Der 4:1-Erfolg gegen Genève-Servette HC war mehr als nur ein gelungener Re-Start nach der Olympia-Pause. Er war ein Statement im engen Rennen um die Play-In-Plätze. Drei Tage später wartet die nächste Westschweizer Aufgabe auf das Team von Trainer Johan Lundskog – Fribourg Gottéron.
Lakers-Führung
Das Spiel beginnt temporeich und ausgeglichen. Kleine Fehler prägen die Startphase: Erst verliert Reto Berra-Ersatz Joren van Pottelberghe beinahe die Scheibe, dann scheitert Sandro Schmid nach Lakers-Fehlpass an Melvin Nyffeler. In der 18. Minute nutzt Victor Rask einen Konter zum 1:0. Kurz vor der Pause bringt eine Strafe gegen Albrecht Fribourg für den Start ins zweite Drittel in Unterzahl.
Aufkommende Gäste
Im zweiten Drittel verpassen es die Gäste, aus einer Überzahl Kapital zu schlagen, gleichen aber wenig später aus dem Nichts aus: Ty Rattie lenkt einen Schuss unhaltbar zum 1:1 ab.
Die Lakers vorerst souverän
Eine kurze Phase mit Strafen auf beiden Seiten leitet danach die stärkste Phase der Lakers ein.
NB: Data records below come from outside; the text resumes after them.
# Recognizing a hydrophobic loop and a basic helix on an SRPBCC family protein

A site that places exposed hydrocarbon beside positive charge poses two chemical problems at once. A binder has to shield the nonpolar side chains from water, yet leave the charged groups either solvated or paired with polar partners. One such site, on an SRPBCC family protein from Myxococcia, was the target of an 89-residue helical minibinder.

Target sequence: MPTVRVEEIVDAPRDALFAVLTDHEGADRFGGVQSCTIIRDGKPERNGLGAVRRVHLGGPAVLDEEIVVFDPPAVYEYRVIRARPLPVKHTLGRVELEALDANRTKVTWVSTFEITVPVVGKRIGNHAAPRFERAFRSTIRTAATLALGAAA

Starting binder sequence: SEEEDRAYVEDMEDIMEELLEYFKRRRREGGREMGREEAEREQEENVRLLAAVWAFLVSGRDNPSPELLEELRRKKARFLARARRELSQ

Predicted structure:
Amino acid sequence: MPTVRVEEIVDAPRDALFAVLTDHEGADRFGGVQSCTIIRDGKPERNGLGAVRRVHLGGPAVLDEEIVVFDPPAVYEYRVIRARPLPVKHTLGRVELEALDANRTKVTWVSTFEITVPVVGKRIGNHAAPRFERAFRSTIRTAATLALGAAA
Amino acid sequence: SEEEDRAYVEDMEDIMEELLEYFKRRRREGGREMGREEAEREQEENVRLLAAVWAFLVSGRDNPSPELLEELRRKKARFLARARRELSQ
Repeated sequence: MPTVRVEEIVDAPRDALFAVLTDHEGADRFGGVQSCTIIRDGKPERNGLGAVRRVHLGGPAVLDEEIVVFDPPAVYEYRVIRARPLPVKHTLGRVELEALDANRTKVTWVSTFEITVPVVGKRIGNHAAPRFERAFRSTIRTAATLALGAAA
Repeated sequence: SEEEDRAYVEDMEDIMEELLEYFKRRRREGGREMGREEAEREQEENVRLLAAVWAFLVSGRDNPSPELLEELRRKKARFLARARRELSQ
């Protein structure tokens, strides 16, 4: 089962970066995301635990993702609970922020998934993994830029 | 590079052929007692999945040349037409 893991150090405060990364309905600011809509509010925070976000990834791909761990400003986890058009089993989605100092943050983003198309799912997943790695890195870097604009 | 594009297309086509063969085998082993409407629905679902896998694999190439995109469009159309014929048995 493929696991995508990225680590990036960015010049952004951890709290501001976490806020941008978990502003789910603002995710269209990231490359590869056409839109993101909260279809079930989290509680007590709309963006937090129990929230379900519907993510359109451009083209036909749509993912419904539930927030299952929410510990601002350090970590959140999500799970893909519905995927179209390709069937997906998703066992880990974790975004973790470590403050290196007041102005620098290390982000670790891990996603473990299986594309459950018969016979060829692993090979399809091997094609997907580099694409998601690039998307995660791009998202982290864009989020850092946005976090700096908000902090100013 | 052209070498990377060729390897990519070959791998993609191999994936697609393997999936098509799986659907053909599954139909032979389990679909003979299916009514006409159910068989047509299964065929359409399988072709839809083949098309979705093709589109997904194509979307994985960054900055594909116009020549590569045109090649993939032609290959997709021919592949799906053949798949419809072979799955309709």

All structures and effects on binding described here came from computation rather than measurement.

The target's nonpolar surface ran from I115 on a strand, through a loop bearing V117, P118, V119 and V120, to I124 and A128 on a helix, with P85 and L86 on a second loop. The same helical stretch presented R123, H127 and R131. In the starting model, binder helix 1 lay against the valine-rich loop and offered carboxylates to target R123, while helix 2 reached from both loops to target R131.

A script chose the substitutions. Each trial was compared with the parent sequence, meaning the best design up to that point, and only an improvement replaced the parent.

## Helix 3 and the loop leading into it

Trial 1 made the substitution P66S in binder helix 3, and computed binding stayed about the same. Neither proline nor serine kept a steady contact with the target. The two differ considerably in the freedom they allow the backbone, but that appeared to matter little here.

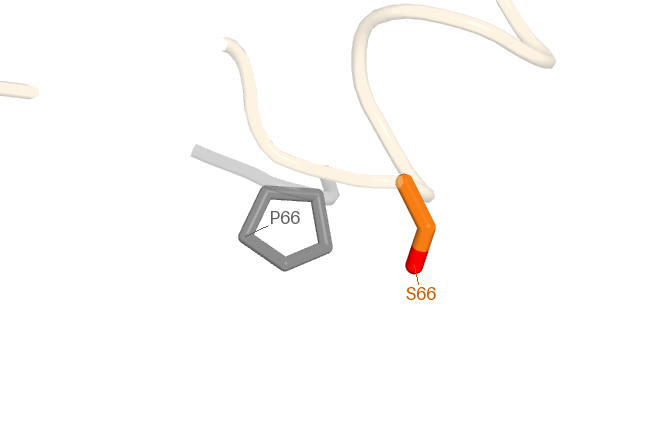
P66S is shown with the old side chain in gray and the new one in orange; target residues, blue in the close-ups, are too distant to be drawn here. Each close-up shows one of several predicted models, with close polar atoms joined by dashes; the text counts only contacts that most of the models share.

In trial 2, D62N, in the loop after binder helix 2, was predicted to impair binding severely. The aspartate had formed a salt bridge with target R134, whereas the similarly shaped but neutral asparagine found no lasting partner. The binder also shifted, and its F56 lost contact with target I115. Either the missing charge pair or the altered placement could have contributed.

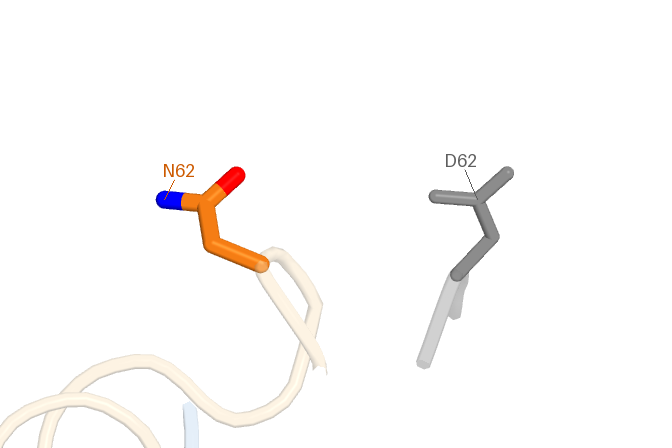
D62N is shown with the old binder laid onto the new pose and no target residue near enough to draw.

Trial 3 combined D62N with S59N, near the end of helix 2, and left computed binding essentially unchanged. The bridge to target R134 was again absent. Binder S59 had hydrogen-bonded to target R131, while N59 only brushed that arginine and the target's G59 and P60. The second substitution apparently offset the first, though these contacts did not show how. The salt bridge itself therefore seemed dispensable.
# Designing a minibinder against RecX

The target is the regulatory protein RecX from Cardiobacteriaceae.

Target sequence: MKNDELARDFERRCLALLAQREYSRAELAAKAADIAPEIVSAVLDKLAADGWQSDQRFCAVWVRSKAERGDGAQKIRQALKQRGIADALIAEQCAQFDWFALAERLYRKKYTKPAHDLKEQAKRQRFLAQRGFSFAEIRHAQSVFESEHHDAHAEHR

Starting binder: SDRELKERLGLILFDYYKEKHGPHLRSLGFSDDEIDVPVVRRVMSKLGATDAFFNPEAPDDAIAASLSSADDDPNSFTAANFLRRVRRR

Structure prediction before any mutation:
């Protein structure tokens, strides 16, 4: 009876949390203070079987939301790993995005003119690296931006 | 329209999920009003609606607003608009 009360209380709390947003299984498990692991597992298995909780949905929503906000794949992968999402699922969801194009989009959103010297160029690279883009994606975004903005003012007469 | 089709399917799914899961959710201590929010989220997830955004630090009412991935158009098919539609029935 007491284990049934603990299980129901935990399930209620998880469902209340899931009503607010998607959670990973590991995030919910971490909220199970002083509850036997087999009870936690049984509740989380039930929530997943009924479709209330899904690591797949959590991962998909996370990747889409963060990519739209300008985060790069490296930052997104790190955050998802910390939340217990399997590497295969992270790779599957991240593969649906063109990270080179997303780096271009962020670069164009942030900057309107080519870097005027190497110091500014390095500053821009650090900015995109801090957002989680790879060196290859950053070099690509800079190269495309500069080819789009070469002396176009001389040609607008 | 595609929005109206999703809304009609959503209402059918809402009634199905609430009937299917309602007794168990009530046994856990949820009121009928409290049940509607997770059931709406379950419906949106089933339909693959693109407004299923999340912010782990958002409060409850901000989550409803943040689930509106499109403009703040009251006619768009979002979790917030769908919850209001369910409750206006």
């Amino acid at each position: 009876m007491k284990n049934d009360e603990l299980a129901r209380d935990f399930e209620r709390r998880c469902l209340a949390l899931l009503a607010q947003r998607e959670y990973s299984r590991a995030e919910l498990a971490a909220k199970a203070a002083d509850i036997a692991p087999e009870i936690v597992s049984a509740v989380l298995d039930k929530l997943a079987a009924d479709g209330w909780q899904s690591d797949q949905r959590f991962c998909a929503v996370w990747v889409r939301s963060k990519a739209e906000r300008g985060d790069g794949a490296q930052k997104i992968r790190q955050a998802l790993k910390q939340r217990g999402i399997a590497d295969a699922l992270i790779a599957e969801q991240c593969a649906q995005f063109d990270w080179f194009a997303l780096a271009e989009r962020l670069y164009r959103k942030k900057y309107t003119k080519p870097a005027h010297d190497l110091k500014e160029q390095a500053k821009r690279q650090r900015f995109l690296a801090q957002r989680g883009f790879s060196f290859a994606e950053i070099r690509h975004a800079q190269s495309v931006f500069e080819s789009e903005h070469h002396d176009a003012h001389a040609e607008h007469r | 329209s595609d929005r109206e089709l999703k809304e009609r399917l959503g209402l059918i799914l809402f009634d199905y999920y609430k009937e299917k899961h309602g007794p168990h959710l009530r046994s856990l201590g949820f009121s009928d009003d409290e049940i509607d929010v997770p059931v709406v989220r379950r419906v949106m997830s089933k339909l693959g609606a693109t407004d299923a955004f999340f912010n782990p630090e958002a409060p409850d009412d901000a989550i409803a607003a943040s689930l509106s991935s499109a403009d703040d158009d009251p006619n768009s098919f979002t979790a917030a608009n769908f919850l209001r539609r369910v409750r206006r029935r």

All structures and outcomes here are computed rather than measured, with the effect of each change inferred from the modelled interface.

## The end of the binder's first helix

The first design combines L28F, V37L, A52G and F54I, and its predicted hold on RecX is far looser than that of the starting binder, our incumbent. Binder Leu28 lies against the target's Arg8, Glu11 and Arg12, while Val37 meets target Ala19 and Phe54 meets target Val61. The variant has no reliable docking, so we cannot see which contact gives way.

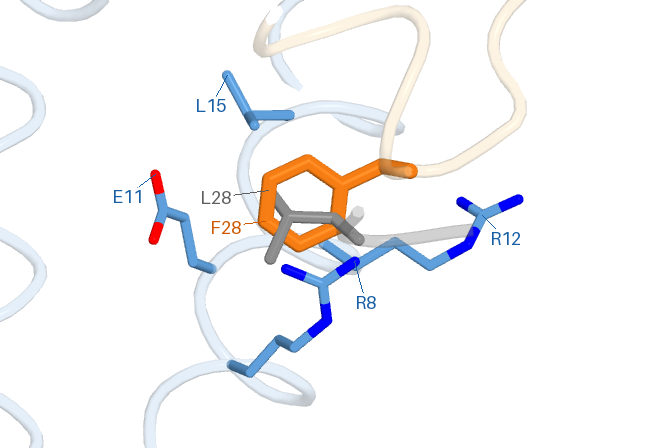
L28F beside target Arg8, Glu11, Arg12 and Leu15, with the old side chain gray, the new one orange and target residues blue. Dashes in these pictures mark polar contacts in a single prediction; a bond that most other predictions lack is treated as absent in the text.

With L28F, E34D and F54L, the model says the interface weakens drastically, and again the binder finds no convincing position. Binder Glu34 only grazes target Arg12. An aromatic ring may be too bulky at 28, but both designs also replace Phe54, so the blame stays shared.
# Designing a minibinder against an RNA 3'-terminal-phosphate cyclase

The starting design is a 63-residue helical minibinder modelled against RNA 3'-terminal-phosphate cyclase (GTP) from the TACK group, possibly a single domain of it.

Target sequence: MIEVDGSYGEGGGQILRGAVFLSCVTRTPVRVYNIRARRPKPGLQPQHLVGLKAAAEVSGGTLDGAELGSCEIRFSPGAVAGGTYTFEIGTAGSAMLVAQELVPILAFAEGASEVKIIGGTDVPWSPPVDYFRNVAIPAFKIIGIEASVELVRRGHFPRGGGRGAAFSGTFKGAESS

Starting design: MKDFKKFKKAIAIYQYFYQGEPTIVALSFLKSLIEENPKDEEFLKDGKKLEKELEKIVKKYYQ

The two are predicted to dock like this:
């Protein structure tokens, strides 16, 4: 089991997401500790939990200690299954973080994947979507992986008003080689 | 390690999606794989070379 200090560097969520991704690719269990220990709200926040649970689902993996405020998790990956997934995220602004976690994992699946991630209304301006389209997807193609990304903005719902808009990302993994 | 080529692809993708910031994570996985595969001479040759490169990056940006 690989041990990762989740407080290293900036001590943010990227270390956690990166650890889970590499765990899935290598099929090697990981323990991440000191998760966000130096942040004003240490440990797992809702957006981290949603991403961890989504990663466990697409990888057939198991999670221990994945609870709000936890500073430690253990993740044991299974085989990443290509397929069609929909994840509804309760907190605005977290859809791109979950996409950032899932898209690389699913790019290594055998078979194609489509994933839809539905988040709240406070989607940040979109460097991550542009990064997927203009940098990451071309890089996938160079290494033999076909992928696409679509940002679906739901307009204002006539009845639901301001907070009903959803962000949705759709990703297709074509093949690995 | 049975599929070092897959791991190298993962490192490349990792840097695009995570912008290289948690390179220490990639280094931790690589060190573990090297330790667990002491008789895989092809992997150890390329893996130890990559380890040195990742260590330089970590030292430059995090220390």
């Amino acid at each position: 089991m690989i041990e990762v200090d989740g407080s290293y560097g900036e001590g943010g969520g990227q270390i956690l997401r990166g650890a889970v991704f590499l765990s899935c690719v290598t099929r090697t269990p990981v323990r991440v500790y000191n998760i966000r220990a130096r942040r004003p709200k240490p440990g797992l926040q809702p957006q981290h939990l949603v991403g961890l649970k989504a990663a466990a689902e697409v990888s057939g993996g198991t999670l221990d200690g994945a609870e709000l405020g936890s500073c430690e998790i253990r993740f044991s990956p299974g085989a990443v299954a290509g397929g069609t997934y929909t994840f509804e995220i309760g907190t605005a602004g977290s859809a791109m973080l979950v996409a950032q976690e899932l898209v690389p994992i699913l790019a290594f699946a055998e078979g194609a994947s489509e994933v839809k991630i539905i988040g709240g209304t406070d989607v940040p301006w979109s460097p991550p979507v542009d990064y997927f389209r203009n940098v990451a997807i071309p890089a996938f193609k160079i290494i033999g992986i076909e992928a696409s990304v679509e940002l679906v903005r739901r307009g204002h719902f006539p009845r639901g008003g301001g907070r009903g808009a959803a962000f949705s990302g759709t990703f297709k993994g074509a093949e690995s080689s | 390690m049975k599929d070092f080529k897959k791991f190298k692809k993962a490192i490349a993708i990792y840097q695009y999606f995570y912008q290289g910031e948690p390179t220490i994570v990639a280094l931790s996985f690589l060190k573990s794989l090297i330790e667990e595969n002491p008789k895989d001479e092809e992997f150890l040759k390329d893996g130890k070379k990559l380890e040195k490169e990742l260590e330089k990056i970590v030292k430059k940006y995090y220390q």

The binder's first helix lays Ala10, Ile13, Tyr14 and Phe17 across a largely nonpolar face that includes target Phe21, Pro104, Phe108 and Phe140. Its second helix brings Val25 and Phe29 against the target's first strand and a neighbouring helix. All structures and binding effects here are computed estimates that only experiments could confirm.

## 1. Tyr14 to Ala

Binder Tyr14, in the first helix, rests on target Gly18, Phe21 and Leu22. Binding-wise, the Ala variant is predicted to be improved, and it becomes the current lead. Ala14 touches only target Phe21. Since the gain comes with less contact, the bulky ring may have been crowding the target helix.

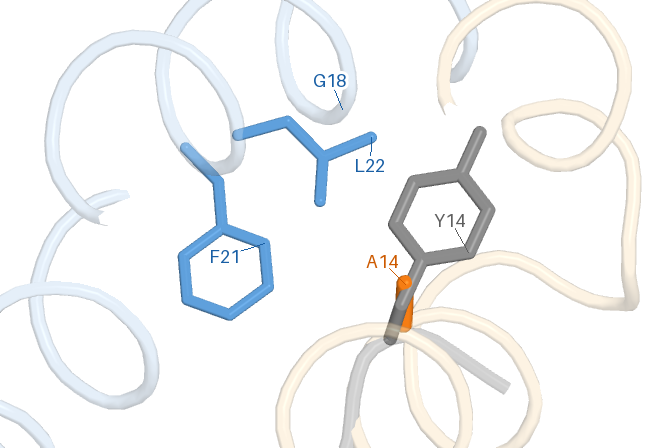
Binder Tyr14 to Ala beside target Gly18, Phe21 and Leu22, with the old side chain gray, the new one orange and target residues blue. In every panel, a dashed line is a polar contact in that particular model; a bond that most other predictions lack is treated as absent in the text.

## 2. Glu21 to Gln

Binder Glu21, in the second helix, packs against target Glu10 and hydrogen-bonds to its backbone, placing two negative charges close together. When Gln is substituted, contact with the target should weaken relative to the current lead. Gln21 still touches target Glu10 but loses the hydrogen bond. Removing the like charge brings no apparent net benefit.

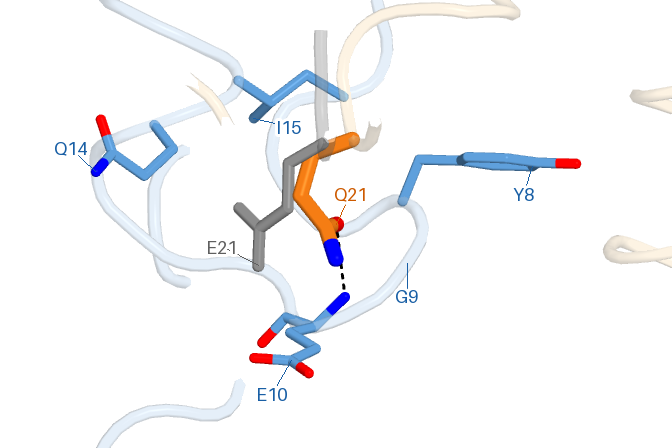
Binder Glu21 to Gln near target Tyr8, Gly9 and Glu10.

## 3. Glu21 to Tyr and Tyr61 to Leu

Rapperswil-Jona übernimmt die Kontrolle, setzt sich fest und wird nach einer Strafe gegen Marchon belohnt: Gian-Marco Wetter trifft per Nachschuss zur erneuten Führung. Die St. Galler bleiben dominant und erzielen beinahe das 3:1, das nach Videoreview aber nicht zählt.
Späte Wende
Es sollt rückblickend ein wegweisender Moment gewesen sein. In der hektischen Schlussphase entgleitet den Lakers das Spiel. Rattie erzielt mit seinem zweiten Tor den neuerlichen Ausgleich. Und 1:23 vor Ende der regulären Spielzeit trifft Patrik Nemeth zum 3:2 für Gottéron. Für die Lakers eine höchst ärgerliche Niederlage in einem Spiel, das sie vermeintlich schon gewonnen hatten.